*** Source records Section Begins ***
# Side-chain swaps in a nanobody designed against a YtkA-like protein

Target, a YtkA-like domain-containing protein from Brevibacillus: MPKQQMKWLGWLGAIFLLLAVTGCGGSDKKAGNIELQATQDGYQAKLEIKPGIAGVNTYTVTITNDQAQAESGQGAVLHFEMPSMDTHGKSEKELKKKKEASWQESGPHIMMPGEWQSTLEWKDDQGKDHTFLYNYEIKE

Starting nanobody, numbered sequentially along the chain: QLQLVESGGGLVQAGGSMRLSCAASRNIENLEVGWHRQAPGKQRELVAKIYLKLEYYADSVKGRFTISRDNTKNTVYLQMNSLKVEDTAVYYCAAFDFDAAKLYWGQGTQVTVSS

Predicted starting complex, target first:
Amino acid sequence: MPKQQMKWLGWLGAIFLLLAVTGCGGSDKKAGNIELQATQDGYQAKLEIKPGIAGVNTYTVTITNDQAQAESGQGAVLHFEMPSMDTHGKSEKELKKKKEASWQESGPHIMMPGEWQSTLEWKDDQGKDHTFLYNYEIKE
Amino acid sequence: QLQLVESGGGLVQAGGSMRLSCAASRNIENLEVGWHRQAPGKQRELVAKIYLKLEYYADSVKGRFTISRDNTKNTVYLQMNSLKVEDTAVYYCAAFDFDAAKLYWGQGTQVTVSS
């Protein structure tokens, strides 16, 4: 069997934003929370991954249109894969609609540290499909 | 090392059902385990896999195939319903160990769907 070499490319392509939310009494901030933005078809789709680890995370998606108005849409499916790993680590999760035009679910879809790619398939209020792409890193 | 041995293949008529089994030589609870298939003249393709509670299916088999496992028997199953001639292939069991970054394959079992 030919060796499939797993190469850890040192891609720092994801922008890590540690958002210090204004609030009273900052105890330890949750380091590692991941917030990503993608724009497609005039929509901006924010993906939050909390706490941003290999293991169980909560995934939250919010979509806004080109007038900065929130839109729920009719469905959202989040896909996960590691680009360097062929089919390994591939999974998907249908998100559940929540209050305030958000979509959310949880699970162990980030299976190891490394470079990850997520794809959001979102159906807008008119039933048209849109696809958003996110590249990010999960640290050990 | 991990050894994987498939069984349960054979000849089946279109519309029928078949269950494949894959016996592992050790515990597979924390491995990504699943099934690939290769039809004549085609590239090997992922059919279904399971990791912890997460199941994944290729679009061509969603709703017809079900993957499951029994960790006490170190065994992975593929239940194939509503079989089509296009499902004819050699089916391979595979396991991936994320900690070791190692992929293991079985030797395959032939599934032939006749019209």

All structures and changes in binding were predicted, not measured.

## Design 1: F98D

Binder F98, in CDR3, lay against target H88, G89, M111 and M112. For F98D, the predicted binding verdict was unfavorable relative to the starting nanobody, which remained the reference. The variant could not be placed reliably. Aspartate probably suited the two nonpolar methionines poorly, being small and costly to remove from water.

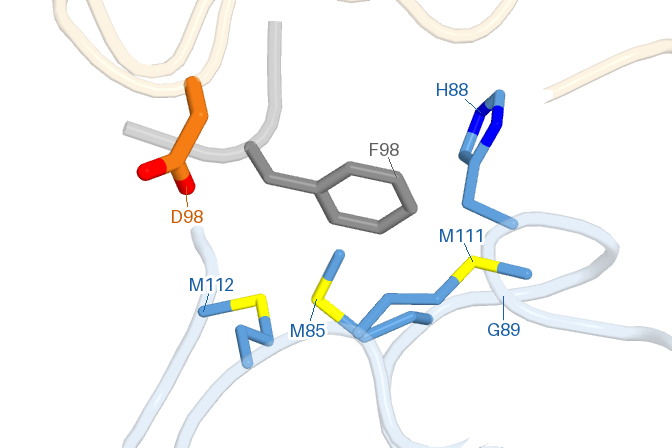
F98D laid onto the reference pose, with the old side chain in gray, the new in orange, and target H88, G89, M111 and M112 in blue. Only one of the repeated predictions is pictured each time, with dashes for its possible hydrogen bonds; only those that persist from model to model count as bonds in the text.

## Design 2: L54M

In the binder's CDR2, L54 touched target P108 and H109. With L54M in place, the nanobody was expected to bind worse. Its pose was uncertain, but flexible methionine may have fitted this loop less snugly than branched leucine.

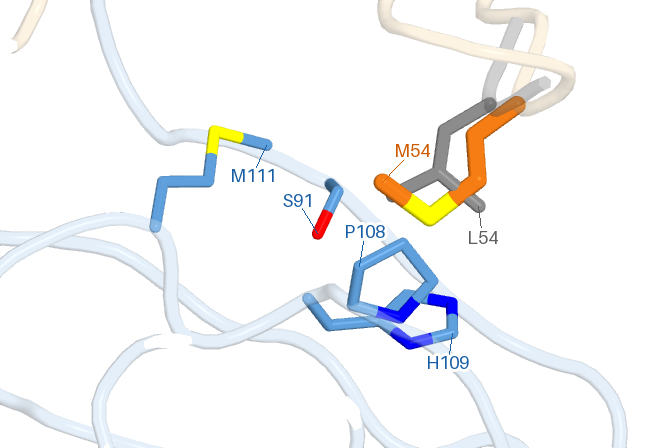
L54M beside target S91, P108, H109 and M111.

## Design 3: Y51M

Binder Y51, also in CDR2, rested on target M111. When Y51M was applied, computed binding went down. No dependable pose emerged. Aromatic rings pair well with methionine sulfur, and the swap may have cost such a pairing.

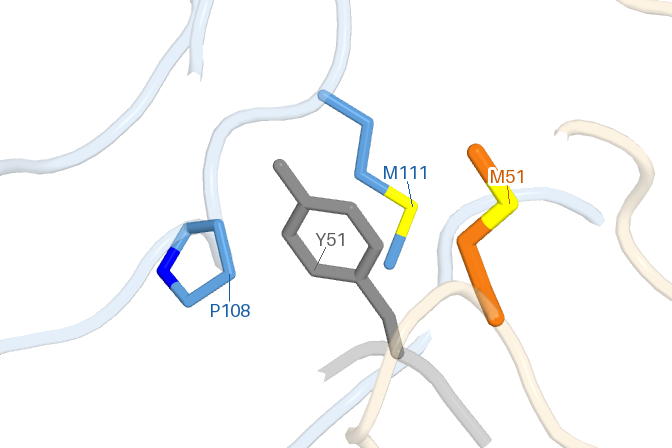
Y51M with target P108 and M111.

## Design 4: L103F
*** Source records Section Ends ***
• How to complete this task: Gather and copy every line of the data in which the string "have" is found.

• Finished task:
In the binder's CDR2, L54 touched target P108 and H109. With L54M in place, the nanobody was expected to bind worse. Its pose was uncertain, but flexible methionine may have fitted this loop less snugly than branched leucine.
Binder Y51, also in CDR2, rested on target M111. When Y51M was applied, computed binding went down. No dependable pose emerged. Aromatic rings pair well with methionine sulfur, and the swap may have cost such a pairing.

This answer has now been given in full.